Why did the news about the AI ​​hate speech become such an issue after all? It must have been a matter of timing (two days before the elections) and platform (De Volkskrant has a greater reach than De Groene), but also of approach. The fact that his MPs left death threats against “colleague Timmermans” on their Facebook page forced Wilders to respond, but he did not mention that they had been publishing Der Stürmer-like images of Muslims and immigrants for over a year.

Page offline

The Facebook page “We are NOT filing charges against Geert Wilders” went offline last Friday, shortly after De Volkskrant submitted questions to the administrators. As a result, not only did the AI-generated ​​photos of Timmermans, blonde girls, and threatening immigrants disappear, but also the posts that had been fuelling a conspiracy theory since September to explain a possible election defeat.

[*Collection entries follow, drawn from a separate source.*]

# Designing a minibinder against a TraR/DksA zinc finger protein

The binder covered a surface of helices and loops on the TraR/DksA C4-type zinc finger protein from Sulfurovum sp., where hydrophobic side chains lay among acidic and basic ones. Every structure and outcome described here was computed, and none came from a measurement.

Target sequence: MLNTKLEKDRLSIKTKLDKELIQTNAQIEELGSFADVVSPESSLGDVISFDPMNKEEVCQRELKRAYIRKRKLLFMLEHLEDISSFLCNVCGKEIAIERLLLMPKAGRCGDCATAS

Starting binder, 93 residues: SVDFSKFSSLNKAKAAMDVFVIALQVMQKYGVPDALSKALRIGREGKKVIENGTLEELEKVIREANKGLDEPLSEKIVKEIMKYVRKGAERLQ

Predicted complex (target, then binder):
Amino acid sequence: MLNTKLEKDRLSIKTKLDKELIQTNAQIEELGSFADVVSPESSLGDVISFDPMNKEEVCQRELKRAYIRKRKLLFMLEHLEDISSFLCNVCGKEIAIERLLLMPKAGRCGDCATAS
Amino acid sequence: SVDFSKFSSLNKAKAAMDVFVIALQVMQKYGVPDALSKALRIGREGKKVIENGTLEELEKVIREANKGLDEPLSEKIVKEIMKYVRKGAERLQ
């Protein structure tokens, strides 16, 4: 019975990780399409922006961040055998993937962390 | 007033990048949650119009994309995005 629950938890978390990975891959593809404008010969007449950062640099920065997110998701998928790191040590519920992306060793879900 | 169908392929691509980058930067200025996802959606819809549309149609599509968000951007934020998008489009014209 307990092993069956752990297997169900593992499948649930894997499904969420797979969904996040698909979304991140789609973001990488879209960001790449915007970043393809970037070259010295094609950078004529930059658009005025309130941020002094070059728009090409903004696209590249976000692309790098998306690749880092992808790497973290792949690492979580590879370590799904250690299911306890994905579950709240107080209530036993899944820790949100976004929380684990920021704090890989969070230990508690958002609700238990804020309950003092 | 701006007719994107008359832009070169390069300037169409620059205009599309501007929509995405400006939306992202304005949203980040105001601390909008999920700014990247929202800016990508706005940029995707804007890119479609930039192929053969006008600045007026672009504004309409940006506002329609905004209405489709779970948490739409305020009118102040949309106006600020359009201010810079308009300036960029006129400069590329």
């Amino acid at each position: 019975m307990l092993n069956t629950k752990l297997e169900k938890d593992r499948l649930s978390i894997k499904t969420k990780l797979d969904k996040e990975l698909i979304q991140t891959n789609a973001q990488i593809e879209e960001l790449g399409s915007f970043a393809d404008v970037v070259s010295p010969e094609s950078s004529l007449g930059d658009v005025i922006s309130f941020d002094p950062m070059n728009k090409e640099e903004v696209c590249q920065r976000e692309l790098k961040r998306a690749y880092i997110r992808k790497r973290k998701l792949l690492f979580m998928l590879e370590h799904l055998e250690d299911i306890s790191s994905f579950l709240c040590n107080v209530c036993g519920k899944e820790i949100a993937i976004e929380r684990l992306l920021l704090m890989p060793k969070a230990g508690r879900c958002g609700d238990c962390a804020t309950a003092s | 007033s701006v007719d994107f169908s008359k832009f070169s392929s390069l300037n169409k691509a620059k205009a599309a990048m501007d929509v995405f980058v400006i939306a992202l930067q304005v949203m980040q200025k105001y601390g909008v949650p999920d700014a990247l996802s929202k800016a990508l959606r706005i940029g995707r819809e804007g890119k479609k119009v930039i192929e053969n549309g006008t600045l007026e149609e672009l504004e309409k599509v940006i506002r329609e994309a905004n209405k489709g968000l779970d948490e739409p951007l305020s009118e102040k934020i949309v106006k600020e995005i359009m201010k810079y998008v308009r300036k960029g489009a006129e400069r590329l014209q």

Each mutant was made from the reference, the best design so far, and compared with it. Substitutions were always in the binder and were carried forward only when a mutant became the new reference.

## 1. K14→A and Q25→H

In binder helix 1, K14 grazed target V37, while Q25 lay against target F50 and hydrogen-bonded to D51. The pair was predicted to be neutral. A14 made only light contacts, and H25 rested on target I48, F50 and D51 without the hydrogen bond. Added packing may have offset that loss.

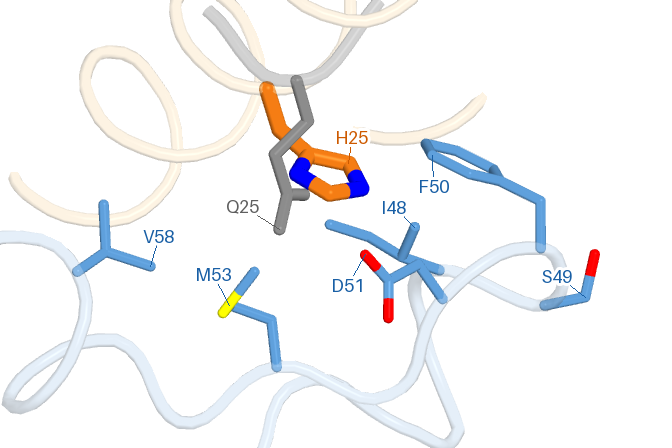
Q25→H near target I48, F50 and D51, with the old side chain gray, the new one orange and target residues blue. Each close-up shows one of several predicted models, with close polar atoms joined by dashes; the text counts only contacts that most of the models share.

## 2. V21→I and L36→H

According to these posts, the Public Prosecution Service is covering up the case against the murderer of 17-year-old Lisa from Abcoude to avoid favouring the PVV (“Are they waiting to announce anything until after the elections?”). The suspect was staying at a COA (Central Agency for the Reception of Asylum Seekers) facility in Amsterdam.

Other election news

  • NRC Ombudsman Herman Staal reveals that the newspaper had been working on an AI voting tool, which ultimately did not materialise. In his opinion piece, he reflects on the choices made by the NRC editorial team, why the tool was eventually scrapped, and how this aligns with the NRC Code. [NRC]
  • After a user complaint, TikTok failed to act – despite its promises – on violent AI videosshwoing Frans Timmermans being beaten up, devoured by a lion, and depicted as a Nazi. Only after an article appeared in NRC did the platform intervene. [NRC]
  • AI has made its mark on Dutch politics and the current election campaign. De Volkskrant bases this conclusion on Campaigntracker.nl, a website that tracks the use of AI in politics. The PVV is the largest user of AI among political parties, and almost two-thirds of political AI messages that cannot be traced back to a party are right-leaning.
  • According to research by the University of Amsterdam, it is primarily far-right parties that use AI in their campaigns – not to spread disinformation, but to provoke their audience. Professor of Journalism Studies Damian Trilling explains that such parties feel less bound by (unwritten) rules and conventions, while left-wing parties have principled objections to its use. [NU.nl]
  • Research and polling agency Ipsos I&O has conducted a study into public trust in news websites, other websites, social media and apps. According to the research, news sites are the least distrusted, while Facebook, TikTok and X are the most distrusted. Wageningen University is also researching the political topics that voters see appearing in their social media timelines. [Volkskrant]
  • EenVandaag explains why the final poll is not a prediction of the election: many undecided voters only decide who to vote for at the very last minute, and polls are estimates that merely provide a snapshot of the balance of opinions at the time they are taken.